Collected data
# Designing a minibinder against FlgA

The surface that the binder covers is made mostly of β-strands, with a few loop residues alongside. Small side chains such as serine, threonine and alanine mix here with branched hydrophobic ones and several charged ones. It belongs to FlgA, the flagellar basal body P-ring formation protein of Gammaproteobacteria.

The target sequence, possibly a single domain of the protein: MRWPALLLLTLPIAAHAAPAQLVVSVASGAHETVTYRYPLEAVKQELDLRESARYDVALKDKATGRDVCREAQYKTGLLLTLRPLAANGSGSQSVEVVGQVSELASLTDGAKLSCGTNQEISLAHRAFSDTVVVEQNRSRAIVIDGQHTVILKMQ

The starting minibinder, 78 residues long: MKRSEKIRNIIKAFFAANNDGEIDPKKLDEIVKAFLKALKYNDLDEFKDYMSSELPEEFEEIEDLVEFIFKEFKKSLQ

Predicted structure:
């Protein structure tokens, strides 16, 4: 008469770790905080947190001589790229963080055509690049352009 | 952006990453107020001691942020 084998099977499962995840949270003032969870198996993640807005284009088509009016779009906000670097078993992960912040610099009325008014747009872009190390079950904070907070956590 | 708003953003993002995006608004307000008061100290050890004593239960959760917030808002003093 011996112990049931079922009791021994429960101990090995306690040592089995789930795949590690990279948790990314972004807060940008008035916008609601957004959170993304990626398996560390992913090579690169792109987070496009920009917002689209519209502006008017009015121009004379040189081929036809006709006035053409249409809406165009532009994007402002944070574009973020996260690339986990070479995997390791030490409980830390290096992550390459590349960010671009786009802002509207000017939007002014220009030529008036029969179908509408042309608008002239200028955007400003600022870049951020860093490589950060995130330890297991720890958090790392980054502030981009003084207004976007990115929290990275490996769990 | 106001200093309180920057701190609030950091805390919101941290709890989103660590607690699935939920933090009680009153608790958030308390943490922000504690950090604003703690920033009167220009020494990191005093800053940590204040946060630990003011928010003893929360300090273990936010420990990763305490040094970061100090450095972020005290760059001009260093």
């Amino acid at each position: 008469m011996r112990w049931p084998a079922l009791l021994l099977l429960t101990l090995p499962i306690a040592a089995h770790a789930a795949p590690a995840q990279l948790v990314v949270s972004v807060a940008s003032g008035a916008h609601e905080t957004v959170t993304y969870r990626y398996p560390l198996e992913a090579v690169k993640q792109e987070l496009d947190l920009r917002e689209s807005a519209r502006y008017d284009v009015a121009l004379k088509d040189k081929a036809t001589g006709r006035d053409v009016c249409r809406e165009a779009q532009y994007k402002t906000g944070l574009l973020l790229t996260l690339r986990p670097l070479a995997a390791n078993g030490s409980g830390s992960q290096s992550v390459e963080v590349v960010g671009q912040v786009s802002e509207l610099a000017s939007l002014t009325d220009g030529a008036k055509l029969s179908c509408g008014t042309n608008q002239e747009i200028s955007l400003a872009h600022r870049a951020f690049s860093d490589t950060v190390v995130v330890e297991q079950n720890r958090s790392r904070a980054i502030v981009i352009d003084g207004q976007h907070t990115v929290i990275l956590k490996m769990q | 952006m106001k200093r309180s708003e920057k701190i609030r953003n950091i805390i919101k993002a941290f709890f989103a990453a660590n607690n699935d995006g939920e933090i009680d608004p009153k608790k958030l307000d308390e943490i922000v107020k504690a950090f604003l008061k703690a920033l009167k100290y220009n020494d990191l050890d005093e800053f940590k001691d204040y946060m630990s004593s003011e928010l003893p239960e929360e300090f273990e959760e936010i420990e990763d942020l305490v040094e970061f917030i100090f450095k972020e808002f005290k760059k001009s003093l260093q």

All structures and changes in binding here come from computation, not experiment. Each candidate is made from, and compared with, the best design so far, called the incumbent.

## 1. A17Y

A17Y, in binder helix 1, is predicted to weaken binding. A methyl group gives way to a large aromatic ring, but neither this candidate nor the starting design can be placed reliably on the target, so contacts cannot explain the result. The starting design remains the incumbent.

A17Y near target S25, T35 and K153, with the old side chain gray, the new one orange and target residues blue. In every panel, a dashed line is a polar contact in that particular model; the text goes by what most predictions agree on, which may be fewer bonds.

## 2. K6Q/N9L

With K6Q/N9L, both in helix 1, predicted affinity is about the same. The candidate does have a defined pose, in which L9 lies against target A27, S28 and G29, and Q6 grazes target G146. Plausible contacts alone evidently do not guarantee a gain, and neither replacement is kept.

--

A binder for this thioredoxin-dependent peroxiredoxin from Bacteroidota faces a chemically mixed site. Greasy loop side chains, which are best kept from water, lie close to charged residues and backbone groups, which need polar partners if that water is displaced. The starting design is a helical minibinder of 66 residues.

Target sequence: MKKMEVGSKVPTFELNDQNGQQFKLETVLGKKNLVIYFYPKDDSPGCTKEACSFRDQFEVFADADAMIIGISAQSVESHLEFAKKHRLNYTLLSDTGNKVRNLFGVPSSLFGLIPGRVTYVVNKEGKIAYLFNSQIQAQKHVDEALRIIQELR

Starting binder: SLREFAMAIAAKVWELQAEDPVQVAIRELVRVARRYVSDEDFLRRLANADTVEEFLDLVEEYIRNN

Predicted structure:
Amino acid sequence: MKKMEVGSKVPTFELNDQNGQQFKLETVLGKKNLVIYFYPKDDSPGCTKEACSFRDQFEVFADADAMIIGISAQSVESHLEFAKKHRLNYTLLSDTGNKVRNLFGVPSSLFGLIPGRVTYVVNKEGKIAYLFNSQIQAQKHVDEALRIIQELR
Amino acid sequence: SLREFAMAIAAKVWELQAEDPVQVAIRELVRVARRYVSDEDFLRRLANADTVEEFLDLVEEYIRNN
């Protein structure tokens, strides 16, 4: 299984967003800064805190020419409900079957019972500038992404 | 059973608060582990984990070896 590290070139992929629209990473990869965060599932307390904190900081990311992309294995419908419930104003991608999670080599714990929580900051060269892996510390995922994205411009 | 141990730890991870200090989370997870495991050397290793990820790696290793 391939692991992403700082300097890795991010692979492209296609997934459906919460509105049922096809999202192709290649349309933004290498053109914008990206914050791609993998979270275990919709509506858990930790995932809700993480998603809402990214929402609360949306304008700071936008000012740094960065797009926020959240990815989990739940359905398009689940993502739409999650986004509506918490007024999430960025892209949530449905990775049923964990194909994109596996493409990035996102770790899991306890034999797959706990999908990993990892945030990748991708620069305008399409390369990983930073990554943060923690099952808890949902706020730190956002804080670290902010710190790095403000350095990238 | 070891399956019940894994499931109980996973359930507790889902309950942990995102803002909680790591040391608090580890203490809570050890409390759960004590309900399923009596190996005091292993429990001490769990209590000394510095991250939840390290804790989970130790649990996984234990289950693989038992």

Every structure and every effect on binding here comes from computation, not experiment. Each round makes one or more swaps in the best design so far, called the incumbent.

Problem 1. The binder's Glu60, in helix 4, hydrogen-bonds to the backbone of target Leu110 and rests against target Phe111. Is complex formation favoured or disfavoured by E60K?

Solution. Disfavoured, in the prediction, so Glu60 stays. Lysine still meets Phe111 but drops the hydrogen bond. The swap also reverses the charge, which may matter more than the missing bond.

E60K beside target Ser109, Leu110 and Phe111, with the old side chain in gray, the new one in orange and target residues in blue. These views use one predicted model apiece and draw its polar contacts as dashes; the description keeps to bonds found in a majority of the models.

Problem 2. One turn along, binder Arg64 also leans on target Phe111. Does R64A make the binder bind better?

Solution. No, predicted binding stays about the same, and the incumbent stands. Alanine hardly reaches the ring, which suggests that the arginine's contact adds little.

▶ **Assignment**: Return only the lines between the one holding "Problem 1. The" and the one holding "Solution. Disfavoured, in", inclusive, exactly as they appear above.

▶ **Answer section**:
Problem 1. The binder's Glu60, in helix 4, hydrogen-bonds to the backbone of target Leu110 and rests against target Phe111. Is complex formation favoured or disfavoured by E60K?

Solution. Disfavoured, in the prediction, so Glu60 stays. Lysine still meets Phe111 but drops the hydrogen bond. The swap also reverses the charge, which may matter more than the missing bond.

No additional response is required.